- From: Koen Holtman <koen@win.tue.nl>
- Date: Thu, 1 Aug 1996 12:44:09 +0200 (MET DST)
- To: http-wg%cuckoo.hpl.hp.com@hplb.hpl.hp.com
- Cc: Koen Holtman <koen@win.tue.nl>
A recent question from Andrew Mutz prompted me to discuss a weakness of transparent content negotiation (http://gewis.win.tue.nl/~koen/conneg/) and a possible extension to fix it. As this discussion is of more general interest, I'll repost it here. -snip-- Transparent content negotiation is not really a mechanism to give a server-side .gif scaler your exact screen width. Many people find server-side scaling evil (because of caching issues), and the draft more or less reflects this sentiment by not trying to provide for it. However, maybe some applications we have not yet explored (high-quality printing?) will *require* exact dimensions to be communicated to a server-side rendering engine, no matter what the caching issues. If this is the case, then transparent content negotiation could be extended to allow this. For example, one could define a `send-tags' attribute which would cause the user agent to send certain feature tag values when making a request on a variant. This would allow a (short) variant list like this: {"paper.html" 0.8 {type text/html}}, {"paper.tex" 1.0 {type application/x-tex} {features client-typeset-tex}}, {"paper.server-typeset.ps" 1.0 {type application/postscript} {features !client-typeset-tex} {send-tags paper-size_* dpi printcolor print-gamma}} ^^^^^^^^^^^^^^^^^^^^^^^^^^^^^^^^^^^^^^^^^^^^^^^^^ in which the third variant really hides an infinite number of variants which could be generated by the server-side typesetting engine.
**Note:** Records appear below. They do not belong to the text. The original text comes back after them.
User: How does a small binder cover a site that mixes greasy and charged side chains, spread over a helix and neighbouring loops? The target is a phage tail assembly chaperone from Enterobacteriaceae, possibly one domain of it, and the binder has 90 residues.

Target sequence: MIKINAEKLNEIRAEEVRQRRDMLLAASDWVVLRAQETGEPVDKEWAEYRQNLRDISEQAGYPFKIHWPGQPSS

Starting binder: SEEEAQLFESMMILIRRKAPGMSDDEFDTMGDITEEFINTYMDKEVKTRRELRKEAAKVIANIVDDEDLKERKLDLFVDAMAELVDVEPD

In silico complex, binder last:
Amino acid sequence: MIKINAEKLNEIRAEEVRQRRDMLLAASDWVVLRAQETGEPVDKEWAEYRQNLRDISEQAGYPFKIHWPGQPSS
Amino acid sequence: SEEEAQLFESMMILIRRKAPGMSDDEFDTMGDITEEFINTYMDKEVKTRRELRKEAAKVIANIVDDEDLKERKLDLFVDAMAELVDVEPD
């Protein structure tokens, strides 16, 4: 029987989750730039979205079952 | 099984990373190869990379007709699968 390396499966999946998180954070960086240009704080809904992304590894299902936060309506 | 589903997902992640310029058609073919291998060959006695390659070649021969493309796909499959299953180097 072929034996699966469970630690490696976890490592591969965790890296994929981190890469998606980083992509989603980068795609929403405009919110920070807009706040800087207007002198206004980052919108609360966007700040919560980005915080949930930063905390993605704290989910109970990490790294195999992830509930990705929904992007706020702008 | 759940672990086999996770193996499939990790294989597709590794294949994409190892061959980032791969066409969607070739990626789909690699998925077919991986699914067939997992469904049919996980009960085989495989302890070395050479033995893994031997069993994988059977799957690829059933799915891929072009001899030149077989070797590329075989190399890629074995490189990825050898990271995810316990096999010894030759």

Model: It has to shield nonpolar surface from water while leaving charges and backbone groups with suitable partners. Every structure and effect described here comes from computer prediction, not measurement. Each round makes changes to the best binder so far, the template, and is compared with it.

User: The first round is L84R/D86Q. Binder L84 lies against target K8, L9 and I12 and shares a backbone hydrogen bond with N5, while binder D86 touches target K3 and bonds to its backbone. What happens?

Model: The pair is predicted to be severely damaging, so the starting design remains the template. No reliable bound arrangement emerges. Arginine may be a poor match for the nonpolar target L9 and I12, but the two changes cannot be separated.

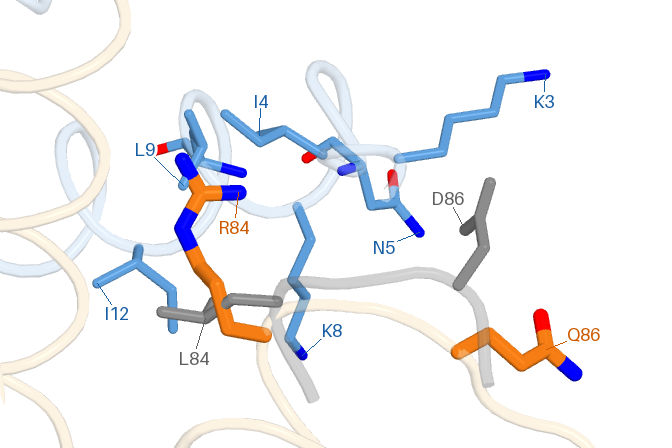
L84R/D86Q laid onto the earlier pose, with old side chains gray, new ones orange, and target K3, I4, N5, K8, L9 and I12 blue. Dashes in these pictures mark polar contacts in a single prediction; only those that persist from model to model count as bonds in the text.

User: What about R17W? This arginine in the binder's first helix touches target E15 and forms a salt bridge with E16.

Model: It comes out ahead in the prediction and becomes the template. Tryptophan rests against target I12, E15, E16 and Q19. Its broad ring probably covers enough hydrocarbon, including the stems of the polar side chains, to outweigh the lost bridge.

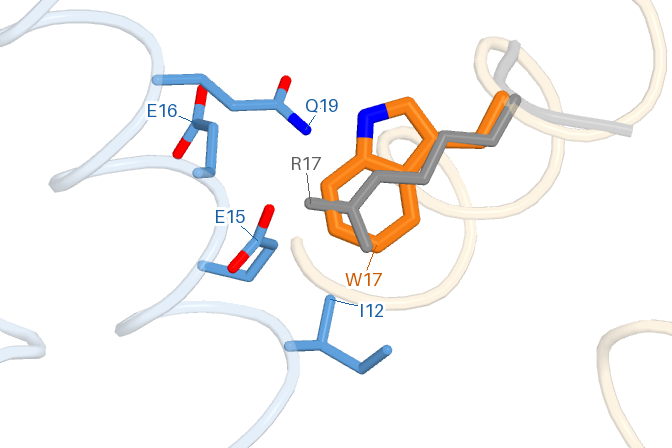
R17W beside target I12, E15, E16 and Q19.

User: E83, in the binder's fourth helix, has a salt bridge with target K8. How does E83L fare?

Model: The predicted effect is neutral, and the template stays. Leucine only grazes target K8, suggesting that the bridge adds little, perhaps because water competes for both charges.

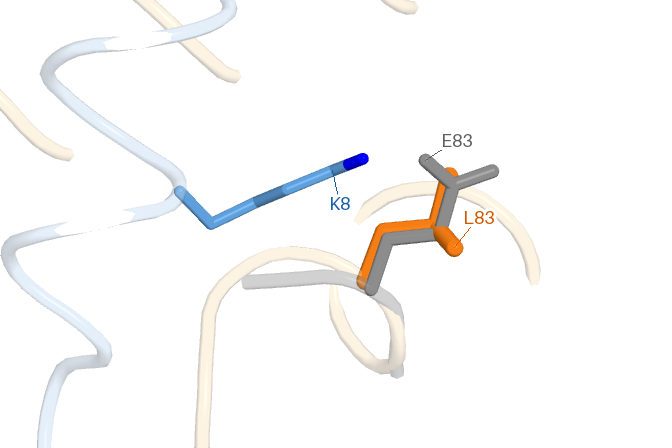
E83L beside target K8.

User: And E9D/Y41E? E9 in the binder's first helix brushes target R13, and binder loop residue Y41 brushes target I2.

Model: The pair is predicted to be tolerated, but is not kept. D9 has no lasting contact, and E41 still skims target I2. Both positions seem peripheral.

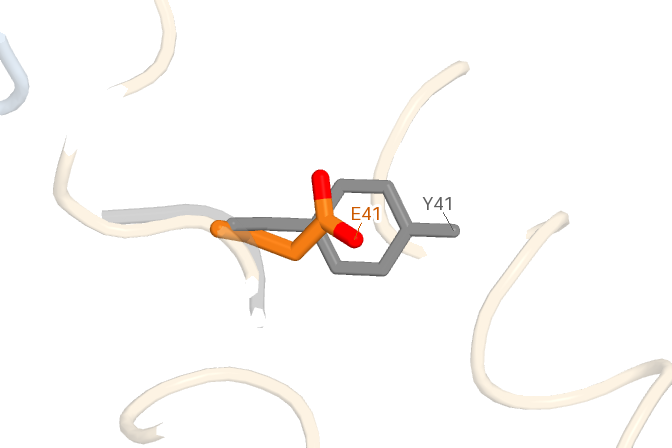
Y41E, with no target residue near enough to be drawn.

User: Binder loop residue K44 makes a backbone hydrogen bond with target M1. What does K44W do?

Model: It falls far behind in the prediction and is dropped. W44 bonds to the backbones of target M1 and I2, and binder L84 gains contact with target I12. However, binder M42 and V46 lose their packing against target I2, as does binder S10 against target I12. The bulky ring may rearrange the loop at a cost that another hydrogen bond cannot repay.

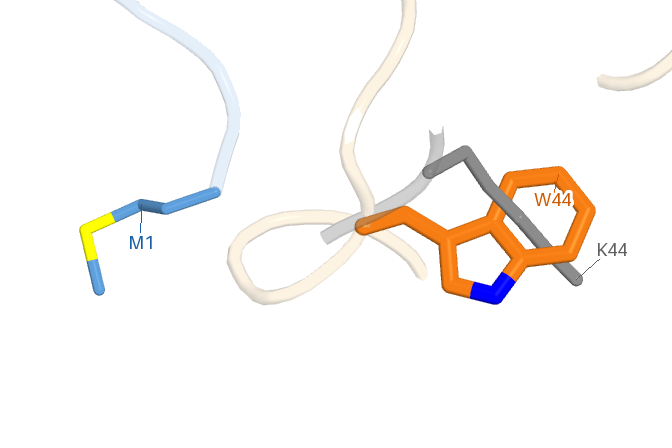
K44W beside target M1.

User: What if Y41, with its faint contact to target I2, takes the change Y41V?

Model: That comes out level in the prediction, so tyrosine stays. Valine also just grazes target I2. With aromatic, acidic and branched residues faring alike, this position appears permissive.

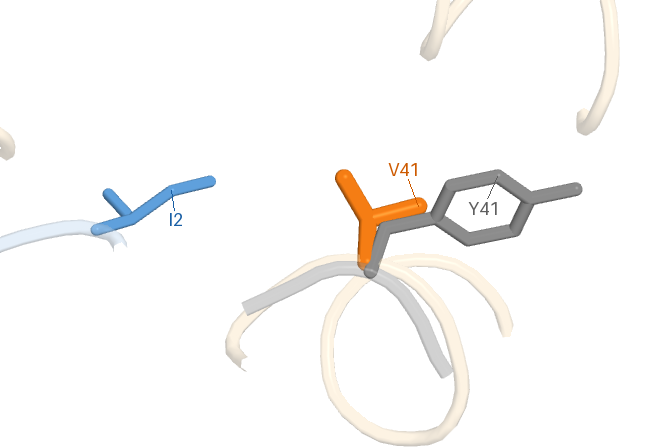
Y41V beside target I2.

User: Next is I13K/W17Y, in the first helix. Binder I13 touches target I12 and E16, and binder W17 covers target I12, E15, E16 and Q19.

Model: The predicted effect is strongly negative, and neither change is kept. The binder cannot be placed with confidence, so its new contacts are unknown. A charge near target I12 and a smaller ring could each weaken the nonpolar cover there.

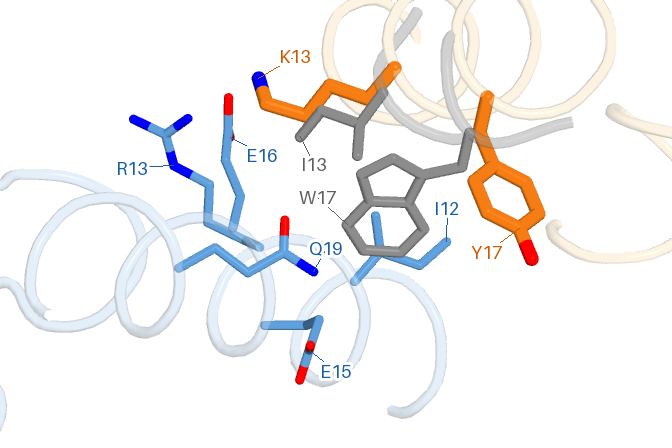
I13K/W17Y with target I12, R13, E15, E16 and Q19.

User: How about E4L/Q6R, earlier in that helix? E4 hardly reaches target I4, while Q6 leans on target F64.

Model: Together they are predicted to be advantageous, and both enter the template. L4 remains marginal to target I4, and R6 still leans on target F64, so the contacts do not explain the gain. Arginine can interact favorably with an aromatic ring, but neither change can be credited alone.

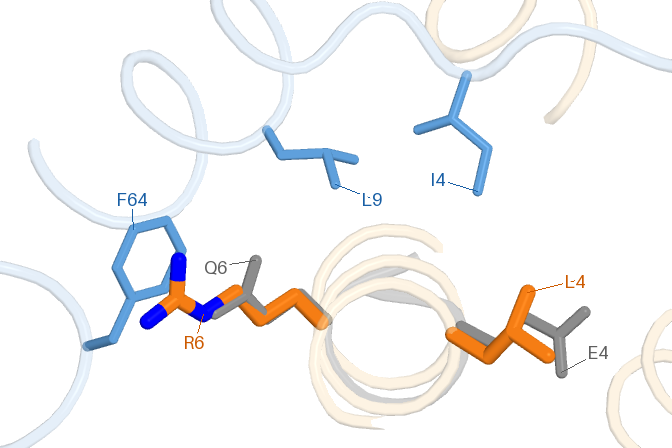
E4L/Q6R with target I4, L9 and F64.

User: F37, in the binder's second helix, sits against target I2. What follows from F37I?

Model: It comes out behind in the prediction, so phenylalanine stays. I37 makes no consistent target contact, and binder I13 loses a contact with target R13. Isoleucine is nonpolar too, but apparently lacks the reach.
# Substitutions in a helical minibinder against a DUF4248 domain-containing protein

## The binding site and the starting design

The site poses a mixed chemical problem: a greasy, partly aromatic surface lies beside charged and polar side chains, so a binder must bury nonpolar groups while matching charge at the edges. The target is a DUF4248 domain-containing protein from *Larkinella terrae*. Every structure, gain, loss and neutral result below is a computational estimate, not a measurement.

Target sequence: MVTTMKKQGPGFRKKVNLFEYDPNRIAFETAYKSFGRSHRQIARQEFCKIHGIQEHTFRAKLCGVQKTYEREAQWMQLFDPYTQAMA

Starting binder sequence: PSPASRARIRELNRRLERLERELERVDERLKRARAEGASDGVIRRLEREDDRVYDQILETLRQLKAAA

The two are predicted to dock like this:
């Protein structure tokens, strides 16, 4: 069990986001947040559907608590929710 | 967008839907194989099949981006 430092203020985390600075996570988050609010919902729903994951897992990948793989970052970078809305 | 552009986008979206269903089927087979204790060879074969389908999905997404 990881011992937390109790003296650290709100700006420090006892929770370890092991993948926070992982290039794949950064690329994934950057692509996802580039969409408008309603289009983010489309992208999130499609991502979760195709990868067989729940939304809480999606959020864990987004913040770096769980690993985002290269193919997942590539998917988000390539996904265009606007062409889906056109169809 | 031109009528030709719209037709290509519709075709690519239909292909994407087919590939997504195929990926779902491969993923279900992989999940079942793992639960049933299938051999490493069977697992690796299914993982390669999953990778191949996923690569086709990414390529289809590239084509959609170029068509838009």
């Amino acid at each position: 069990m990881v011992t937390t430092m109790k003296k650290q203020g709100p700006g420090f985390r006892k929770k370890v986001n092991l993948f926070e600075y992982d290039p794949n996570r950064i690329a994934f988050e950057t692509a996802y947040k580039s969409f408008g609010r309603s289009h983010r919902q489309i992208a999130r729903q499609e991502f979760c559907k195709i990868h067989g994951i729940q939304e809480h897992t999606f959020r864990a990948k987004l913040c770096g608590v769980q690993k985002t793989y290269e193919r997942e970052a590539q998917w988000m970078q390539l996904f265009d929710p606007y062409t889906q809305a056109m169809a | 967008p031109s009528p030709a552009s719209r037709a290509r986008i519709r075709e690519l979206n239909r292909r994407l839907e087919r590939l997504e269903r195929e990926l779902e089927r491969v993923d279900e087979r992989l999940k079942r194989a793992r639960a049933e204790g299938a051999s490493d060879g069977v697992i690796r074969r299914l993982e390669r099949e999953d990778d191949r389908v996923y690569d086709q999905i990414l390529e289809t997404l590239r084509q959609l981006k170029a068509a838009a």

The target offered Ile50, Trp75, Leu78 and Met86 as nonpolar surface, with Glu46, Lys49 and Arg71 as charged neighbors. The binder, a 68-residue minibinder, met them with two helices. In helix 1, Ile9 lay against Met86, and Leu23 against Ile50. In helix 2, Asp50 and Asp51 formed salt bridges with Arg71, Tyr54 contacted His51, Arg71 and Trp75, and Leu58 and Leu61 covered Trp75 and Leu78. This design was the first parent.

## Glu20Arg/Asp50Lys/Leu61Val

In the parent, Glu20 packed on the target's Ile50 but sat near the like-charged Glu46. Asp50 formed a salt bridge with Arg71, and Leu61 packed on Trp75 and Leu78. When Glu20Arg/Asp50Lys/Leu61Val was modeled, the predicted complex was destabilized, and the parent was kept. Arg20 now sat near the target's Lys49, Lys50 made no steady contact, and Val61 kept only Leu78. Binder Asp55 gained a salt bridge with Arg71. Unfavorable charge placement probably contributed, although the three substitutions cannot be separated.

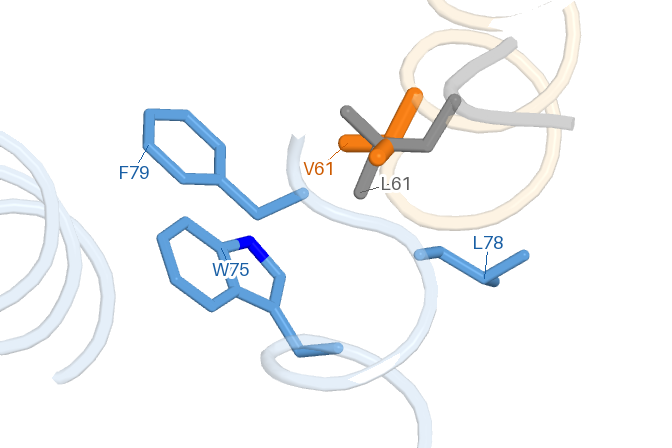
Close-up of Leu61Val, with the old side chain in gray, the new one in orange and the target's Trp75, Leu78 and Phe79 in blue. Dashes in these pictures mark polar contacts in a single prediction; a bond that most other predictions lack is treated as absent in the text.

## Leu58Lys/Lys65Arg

When retrieving paper.server-typeset.ps, the presence of the send-tags attribute would cause the user agent to extend the paper.server-typeset.ps URI with the tags it supports (recognizes) and do a get request: GET paper.server-typeset.ps?paper-size_a4&dpi=600 HTTP/1.1 This way, the exact tag values end up at the server side typesetting engine. The form submission syntax is used for downwards compatibility reasons: this way list responses can contain a form giving access to the server side typesetting engine. Note that the chances for caches to optimize such requests on typesetting engines are small. But this may not hurt that much if, as above, the paper.server-typeset.ps variant is only a fallback for clients which do not have a client side typesetting engine. Koen.